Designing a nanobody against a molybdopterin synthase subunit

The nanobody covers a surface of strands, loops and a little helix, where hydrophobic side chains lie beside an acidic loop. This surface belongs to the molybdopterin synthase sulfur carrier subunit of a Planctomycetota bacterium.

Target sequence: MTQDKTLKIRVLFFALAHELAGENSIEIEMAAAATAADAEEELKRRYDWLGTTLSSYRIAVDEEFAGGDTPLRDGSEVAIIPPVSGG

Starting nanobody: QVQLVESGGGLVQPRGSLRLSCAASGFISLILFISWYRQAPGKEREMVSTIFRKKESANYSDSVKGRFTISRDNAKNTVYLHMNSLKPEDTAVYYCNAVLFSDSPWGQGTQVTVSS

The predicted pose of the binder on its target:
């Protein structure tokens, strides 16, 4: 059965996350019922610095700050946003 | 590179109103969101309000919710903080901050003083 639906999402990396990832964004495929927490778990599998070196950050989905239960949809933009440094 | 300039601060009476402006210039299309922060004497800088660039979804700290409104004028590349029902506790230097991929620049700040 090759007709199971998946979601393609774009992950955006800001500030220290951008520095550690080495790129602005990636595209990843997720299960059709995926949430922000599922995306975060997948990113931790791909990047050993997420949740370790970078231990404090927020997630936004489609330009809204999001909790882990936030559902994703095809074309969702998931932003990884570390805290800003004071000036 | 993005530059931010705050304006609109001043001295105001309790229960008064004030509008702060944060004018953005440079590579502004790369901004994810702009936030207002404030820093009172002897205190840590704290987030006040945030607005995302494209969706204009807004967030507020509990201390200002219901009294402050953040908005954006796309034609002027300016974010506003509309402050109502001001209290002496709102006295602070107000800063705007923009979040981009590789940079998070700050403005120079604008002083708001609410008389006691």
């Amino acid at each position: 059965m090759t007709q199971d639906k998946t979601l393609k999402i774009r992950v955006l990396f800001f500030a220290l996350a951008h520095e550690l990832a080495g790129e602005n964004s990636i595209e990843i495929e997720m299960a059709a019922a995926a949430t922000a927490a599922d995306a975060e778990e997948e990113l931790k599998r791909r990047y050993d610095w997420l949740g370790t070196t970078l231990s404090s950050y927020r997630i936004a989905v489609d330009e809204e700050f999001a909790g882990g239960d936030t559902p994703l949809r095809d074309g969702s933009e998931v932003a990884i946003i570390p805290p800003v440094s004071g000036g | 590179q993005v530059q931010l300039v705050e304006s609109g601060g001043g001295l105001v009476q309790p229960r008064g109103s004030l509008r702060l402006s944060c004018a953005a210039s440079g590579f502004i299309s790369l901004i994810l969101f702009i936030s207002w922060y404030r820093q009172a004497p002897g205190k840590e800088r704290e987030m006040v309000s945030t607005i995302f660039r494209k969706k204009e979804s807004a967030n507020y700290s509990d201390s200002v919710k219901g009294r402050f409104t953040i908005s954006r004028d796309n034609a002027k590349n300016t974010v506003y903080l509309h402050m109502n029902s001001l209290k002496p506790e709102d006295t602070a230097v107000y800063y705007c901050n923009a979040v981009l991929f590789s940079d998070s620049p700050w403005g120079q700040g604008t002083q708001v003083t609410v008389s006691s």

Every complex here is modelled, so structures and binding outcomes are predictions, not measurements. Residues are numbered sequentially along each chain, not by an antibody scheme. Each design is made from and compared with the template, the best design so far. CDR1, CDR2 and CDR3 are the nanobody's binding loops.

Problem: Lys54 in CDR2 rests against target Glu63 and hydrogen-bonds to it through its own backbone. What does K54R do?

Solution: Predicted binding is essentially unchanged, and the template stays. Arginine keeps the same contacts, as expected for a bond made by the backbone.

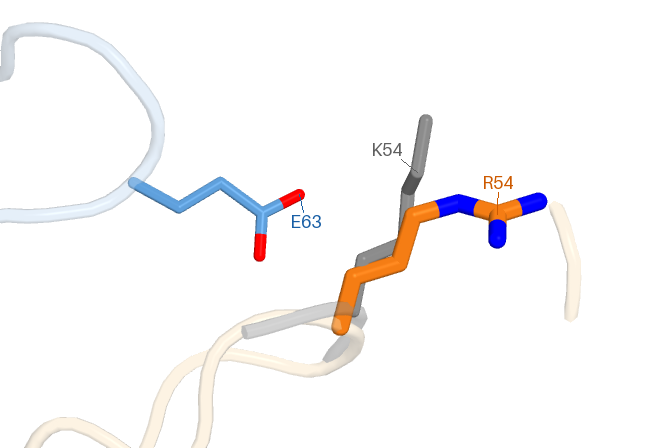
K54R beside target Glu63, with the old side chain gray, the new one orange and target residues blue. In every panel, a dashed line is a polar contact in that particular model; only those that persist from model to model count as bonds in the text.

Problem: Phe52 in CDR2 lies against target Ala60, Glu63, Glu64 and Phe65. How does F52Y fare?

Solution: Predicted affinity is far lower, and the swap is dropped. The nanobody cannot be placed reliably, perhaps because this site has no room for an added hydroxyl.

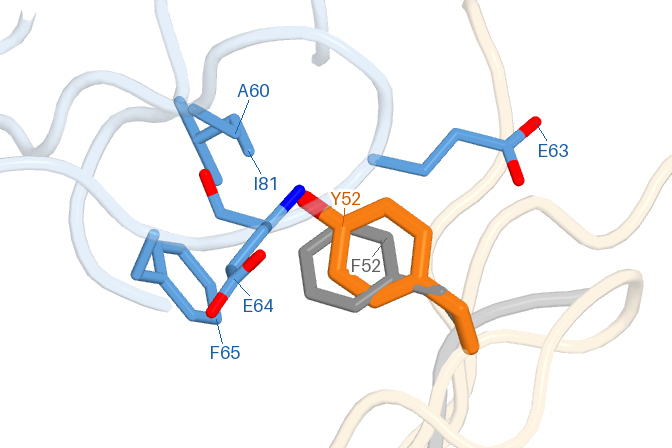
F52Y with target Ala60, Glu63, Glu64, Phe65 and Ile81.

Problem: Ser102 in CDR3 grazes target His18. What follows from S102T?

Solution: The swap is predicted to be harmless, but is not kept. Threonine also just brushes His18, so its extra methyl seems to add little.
============
### [ACTIVITY]
Print from the line containing "Problem: Phe52 in" through the line containing "Problem: Ser102 in" in the data above, exactly as the lines stand, and omit every picture.

### [RESPONSE BOX]
Problem: Phe52 in CDR2 lies against target Ala60, Glu63, Glu64 and Phe65. How does F52Y fare?

Solution: Predicted affinity is far lower, and the swap is dropped. The nanobody cannot be placed reliably, perhaps because this site has no room for an added hydroxyl.

F52Y with target Ala60, Glu63, Glu64, Phe65 and Ile81.

Problem: Ser102 in CDR3 grazes target His18. What follows from S102T?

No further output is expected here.